The service sector is growing so healthily that analysts, perhaps inspired by the rare sunshine in Westminster, were talking about an economic “springtime”.
In the event it took Cameron 28 minutes to mention it that is, he squeezed it in just before the half hour was up.
It’s not like he had much else to talk about. He taunted Ed Miliband for doing a U-turn in dropping his opposition to cuts in child benefit. Mocking someone for agreeing with you doesn’t seem awfully clever.
And the PM provided further evidence he was out of practice with his off-the-cuff joke that Labour had performed “so many U-turns they should be having a grand prix”, which doesn’t actually make any sense. And, given Cameron likes to go on about how the UK is locked in a “global race”, it’s worrying that he doesn’t seem able to tell the difference between a race and a roundabout.
Worse, within hours the Government performed an about-turn of its own in scrapping new rules on the ratio of teachers to children in nurseries in the face of Lib Dem opposition.
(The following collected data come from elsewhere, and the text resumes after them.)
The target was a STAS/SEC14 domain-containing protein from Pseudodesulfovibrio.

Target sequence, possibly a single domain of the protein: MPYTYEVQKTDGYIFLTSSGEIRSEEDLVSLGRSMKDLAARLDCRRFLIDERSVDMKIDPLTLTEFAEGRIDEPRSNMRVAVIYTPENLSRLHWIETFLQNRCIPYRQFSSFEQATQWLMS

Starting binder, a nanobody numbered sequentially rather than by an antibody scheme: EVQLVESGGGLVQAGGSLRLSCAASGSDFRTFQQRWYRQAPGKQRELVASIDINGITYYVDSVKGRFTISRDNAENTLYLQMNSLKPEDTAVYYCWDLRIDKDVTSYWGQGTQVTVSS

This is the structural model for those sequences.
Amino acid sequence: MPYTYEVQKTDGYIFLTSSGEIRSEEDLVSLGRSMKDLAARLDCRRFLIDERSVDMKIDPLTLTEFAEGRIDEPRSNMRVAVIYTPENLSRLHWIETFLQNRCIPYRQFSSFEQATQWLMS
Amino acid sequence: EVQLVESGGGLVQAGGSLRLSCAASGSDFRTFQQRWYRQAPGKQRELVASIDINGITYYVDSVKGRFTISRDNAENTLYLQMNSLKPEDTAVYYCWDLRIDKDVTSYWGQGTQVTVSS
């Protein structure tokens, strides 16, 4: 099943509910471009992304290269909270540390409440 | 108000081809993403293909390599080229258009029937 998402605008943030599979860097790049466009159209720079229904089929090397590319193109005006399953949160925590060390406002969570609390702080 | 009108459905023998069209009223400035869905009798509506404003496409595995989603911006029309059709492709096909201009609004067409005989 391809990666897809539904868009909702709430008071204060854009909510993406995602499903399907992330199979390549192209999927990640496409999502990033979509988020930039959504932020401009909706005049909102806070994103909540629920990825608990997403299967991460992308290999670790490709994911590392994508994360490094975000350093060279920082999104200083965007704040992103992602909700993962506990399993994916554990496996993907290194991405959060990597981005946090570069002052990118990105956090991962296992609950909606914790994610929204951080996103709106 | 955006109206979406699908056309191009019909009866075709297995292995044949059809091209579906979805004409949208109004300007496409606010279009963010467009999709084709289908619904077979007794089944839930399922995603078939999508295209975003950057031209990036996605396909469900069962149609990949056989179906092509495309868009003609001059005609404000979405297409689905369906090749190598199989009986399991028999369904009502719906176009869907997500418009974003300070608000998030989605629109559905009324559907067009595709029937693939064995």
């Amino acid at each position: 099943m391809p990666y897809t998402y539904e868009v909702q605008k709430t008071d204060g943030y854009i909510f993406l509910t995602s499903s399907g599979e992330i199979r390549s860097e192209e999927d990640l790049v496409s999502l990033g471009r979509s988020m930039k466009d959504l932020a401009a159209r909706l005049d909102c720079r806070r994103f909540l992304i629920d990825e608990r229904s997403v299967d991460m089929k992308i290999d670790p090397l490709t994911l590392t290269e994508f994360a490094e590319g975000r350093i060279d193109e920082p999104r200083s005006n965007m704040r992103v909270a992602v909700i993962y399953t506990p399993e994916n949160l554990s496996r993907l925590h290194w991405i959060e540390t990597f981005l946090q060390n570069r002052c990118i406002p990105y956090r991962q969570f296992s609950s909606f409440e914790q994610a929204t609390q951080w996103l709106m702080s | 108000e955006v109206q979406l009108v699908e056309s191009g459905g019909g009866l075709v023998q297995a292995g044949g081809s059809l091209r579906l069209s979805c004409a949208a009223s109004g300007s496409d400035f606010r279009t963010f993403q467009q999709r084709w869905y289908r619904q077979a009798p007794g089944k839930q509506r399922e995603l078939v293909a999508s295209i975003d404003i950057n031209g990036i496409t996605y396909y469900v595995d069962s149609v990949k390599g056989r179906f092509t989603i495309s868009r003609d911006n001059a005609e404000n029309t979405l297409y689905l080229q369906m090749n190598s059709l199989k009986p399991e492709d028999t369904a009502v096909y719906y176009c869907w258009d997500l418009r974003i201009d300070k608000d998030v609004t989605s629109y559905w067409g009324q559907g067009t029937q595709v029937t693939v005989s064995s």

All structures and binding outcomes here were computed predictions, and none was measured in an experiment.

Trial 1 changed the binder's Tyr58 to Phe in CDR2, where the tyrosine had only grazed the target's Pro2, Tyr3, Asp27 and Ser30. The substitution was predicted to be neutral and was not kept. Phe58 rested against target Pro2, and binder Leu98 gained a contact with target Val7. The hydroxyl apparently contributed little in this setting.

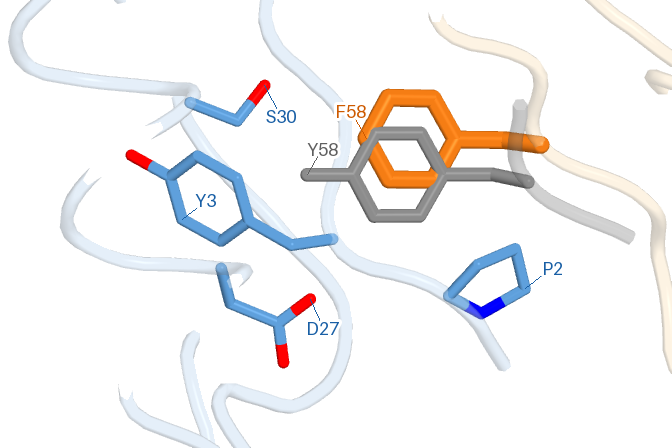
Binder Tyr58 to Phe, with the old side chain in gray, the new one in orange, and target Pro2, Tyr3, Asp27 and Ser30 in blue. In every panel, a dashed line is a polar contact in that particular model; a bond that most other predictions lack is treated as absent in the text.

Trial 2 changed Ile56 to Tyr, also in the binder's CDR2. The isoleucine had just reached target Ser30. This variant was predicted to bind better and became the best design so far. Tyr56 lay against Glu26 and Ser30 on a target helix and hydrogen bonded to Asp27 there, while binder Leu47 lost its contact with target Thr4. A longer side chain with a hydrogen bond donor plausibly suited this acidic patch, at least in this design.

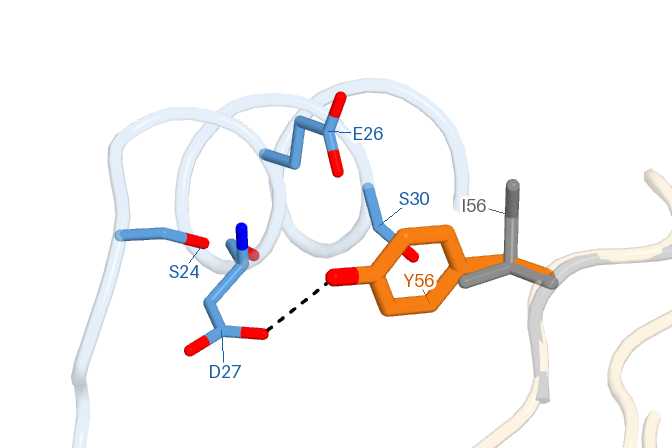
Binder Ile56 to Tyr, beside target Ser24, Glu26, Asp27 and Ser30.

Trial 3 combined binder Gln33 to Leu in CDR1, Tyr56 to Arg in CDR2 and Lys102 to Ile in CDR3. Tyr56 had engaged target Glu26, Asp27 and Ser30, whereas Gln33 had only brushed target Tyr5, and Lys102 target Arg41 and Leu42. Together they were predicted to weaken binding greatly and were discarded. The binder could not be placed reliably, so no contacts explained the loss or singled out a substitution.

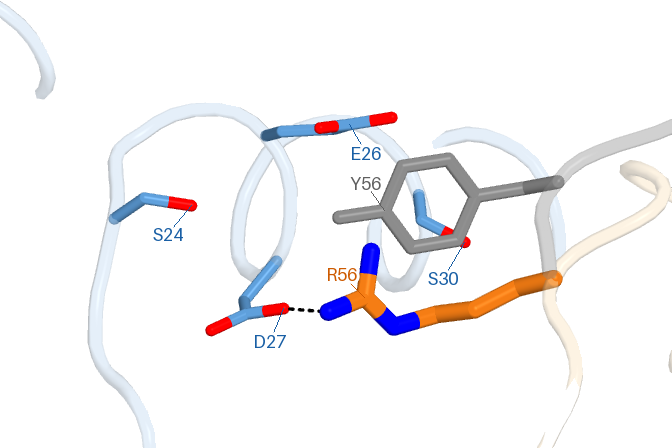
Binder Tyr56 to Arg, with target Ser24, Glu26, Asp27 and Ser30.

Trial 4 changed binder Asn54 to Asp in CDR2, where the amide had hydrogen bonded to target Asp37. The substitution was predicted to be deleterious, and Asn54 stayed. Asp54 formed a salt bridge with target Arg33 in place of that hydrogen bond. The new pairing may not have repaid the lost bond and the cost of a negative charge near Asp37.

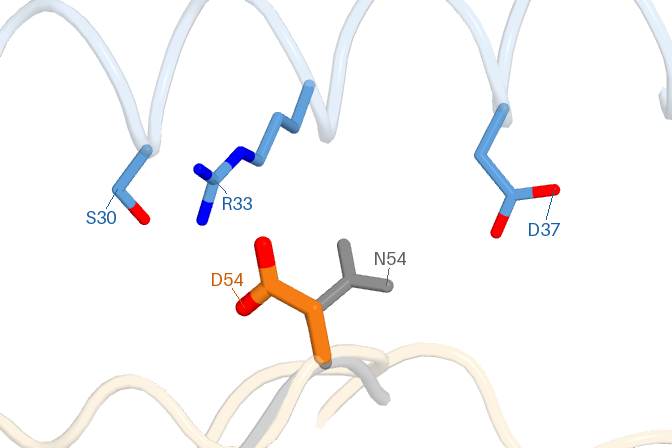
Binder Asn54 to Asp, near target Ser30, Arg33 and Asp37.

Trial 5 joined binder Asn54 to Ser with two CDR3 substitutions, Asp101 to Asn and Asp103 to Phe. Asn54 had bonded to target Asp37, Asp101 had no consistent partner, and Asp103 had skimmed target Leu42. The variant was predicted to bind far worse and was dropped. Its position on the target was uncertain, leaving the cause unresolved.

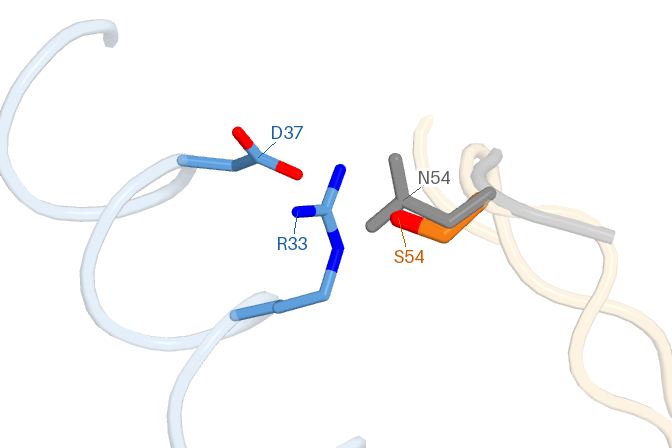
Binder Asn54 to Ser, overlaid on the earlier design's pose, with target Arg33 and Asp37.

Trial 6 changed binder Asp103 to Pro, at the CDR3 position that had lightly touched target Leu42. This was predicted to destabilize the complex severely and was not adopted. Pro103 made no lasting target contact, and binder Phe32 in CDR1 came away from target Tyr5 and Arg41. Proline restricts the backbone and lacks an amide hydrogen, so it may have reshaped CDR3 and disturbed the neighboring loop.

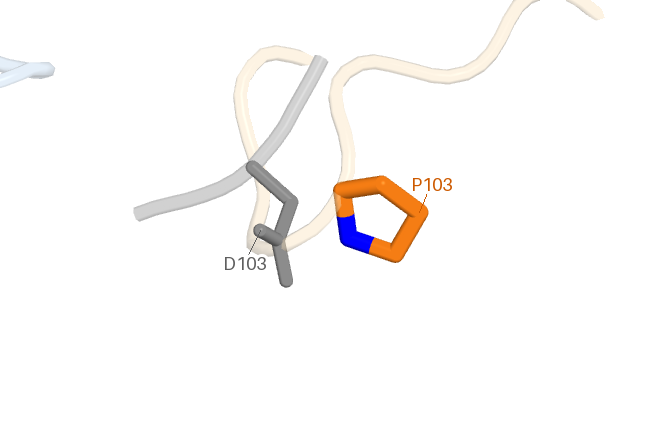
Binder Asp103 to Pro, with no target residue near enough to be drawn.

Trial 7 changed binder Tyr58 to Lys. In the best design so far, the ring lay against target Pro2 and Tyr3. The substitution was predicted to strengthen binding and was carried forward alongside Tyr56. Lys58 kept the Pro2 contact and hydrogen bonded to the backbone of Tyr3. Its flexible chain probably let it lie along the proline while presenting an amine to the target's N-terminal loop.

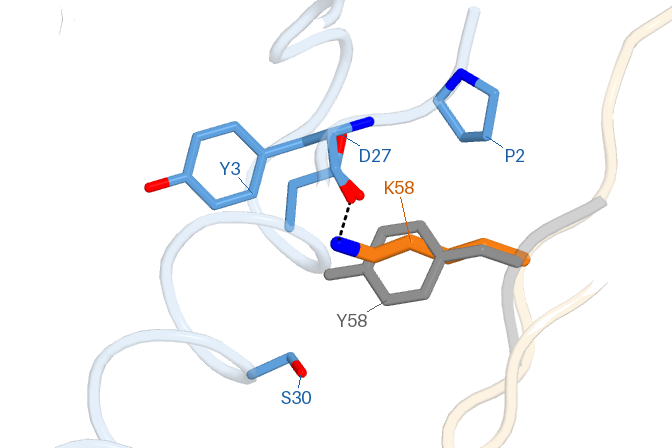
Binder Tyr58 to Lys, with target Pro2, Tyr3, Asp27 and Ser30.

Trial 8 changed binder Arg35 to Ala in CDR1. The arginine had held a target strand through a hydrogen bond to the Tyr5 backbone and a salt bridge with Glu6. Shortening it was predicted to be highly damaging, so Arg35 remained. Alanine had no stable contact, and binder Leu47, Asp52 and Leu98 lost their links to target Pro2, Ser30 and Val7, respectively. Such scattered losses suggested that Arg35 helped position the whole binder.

The Lib Dems are perhaps the only party who really grasp what a big issue childcare is to working parents and, therefore, how vital it could be at the next election. For all the talk of the new policy providing choice to parents and nurseries, one thing stood out research suggests changing the ratios can be detrimental to children’s safety and the Lib Dem leader knows that’s more important than ideology or the economy.
The PM may be in the driving seat but Nick Clegg had pulled the handbrake. Apparently cars are the main cause of death of badgers in the UK this was one of many interesting facts that emerged in the debate that followed PMQs. Others included the news that badgers can swim rivers and that Irish badgers are fatter than British badgers.
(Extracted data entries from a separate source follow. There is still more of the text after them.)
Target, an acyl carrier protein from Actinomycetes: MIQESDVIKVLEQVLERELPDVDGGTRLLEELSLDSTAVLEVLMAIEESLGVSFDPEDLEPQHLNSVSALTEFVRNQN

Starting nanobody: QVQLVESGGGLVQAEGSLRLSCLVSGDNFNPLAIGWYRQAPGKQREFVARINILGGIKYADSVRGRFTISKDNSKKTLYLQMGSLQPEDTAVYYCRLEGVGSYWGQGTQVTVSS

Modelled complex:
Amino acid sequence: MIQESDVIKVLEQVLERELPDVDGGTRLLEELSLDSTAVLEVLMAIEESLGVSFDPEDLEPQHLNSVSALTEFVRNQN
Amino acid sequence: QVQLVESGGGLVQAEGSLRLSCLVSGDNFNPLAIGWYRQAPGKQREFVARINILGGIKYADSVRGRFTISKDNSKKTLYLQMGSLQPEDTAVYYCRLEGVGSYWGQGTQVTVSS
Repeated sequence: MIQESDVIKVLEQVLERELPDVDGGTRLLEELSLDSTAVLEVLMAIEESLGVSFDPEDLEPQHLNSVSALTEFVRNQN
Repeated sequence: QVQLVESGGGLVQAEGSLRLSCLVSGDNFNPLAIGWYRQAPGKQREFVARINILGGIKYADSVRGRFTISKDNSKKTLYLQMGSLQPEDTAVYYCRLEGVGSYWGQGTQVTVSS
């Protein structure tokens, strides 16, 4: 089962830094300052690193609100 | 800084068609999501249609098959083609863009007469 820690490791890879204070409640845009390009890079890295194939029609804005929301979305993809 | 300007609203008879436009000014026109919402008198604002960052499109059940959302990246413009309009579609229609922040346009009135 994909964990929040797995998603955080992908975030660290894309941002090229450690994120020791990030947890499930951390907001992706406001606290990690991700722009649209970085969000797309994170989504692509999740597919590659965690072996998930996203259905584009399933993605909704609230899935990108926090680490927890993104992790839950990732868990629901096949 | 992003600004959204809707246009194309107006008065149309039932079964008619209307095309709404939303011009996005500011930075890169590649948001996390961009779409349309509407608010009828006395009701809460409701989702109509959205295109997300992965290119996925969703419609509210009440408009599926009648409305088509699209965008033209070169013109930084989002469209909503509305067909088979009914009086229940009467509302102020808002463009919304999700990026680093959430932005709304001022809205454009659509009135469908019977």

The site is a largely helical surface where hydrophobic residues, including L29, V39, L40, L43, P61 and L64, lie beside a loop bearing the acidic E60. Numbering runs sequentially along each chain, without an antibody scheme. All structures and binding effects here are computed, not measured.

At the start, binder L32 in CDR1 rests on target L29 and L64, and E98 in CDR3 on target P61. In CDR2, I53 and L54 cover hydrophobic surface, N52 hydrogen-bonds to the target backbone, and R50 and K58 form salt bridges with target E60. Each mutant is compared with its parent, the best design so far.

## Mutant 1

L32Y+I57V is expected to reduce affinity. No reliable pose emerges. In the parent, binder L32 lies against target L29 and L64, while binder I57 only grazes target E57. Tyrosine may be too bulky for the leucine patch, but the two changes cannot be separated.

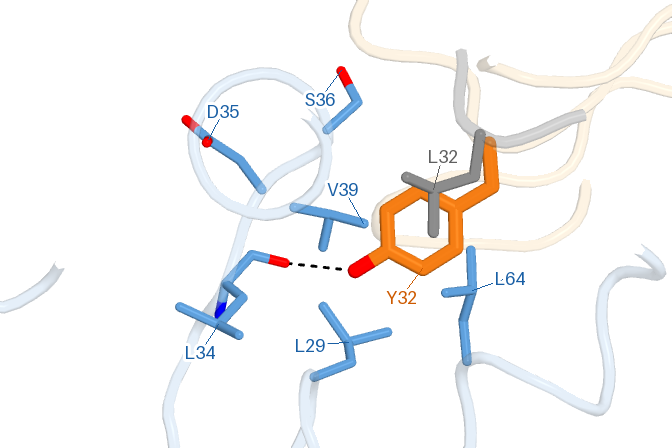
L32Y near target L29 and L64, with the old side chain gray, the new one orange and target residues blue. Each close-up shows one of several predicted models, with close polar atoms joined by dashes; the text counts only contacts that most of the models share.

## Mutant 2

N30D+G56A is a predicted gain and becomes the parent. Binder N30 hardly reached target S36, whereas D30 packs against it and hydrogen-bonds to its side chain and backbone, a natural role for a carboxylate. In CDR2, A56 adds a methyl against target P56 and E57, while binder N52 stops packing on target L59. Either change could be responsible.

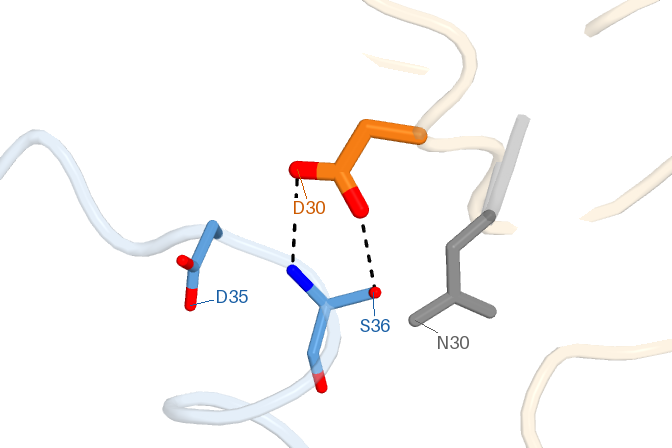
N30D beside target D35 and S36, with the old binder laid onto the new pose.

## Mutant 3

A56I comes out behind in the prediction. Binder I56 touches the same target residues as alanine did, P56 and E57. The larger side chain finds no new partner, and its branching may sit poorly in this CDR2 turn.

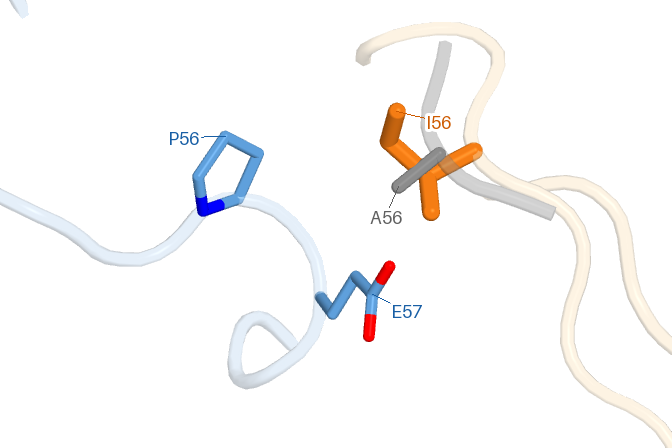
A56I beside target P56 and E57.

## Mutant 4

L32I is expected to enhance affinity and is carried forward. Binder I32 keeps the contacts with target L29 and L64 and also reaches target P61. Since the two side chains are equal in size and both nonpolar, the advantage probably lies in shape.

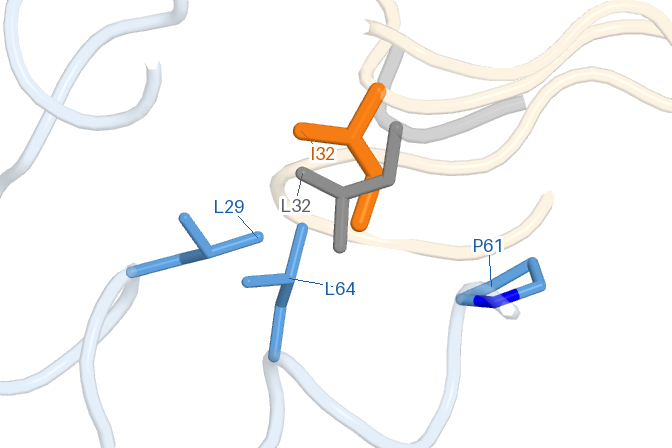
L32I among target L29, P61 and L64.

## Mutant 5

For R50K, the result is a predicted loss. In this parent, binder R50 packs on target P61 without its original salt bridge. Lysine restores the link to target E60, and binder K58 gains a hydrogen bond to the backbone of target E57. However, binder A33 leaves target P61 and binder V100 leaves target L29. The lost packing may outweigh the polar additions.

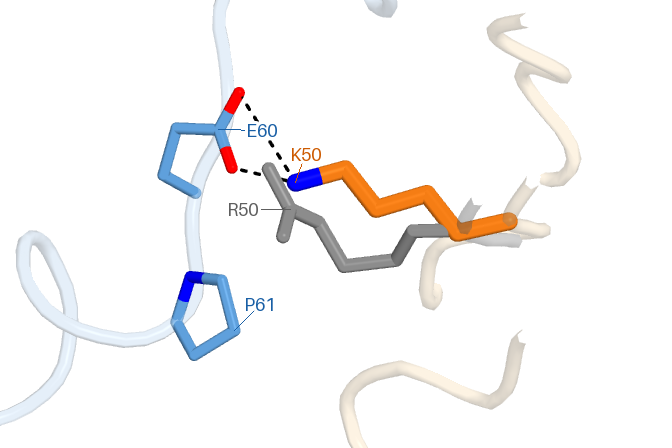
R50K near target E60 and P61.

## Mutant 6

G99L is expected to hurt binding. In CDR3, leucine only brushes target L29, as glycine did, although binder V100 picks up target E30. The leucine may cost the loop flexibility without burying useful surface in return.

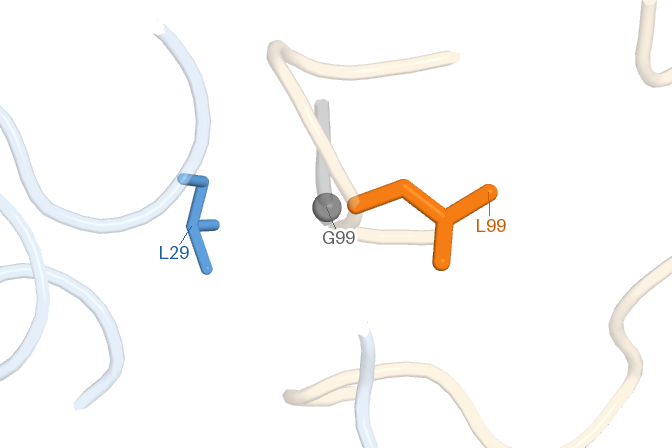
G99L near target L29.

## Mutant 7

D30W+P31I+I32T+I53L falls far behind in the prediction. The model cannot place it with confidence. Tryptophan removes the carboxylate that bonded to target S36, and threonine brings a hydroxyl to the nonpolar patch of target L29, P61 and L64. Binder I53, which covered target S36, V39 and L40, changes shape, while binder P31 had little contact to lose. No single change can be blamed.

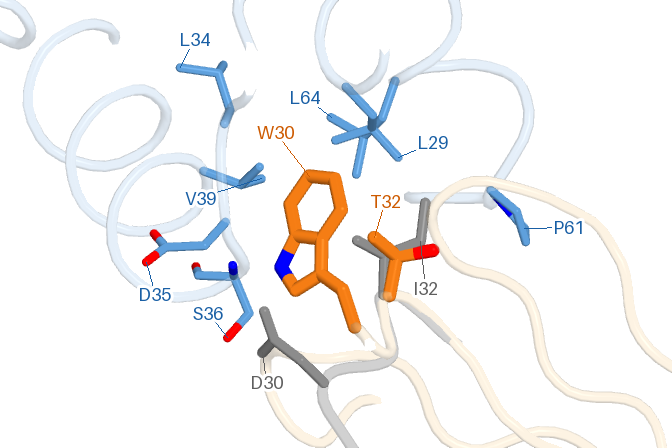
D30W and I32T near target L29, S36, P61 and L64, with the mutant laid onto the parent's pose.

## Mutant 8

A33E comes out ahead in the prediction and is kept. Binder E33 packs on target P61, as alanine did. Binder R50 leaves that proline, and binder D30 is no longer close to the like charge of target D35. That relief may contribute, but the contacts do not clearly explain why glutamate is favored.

Labour got to choose the topics for the afternoon’s discussion and went with the A&E crisis engulfing the NHS in England, which is worthy and important, and badgers, which they’d picked surely just to wind up Environment Secretary Owen Paterson.
To be fair to Labour, it’s an issue that strikes a chord with the public. Brian May of rock band Queen was moved to write a song in their defence sample lyric: “Badger, badger, badger, badger.” Seriously.
Shadow Defence Secretary Jim Murphy tweeted beforehand that he’d been inundated with emails about badgers, yet had received not a single message about the fate of humans in Syria.
Paterson, nicknamed O-Patz in homage to his film star namesake Robert “R-Patz” Pattinson, famously stormed out of a previous debate on the subject muttering: “I’ve had enough of this.” But he seemed less perturbed on this occasion despite opposite number Mary Creagh’s talk of perturbation (it’s something to do with badgers moving from one area to another) and super-excreters. Labour is against the idea of a badger cull. O-Patz despite once being the owner of pet badgers Baz and Bessie is, according to one Labour backbencher, “desperate to turn loose the shooters”.
In fact, Creagh claimed that so much ammunition is about to be unleashed against badgers that tourists will steer clear of the countryside through the summer to avoid the constant sound of gunfire. Is this a cull or an all-out war on badgers Paterson is planning? According to Labour’s Geraint Davies, it’s worse than that he claimed the policy amounts to genocide and he raised the prospect of refugee badgers fleeing over the border to Wales.
Yes, people really say this stuff in parliament.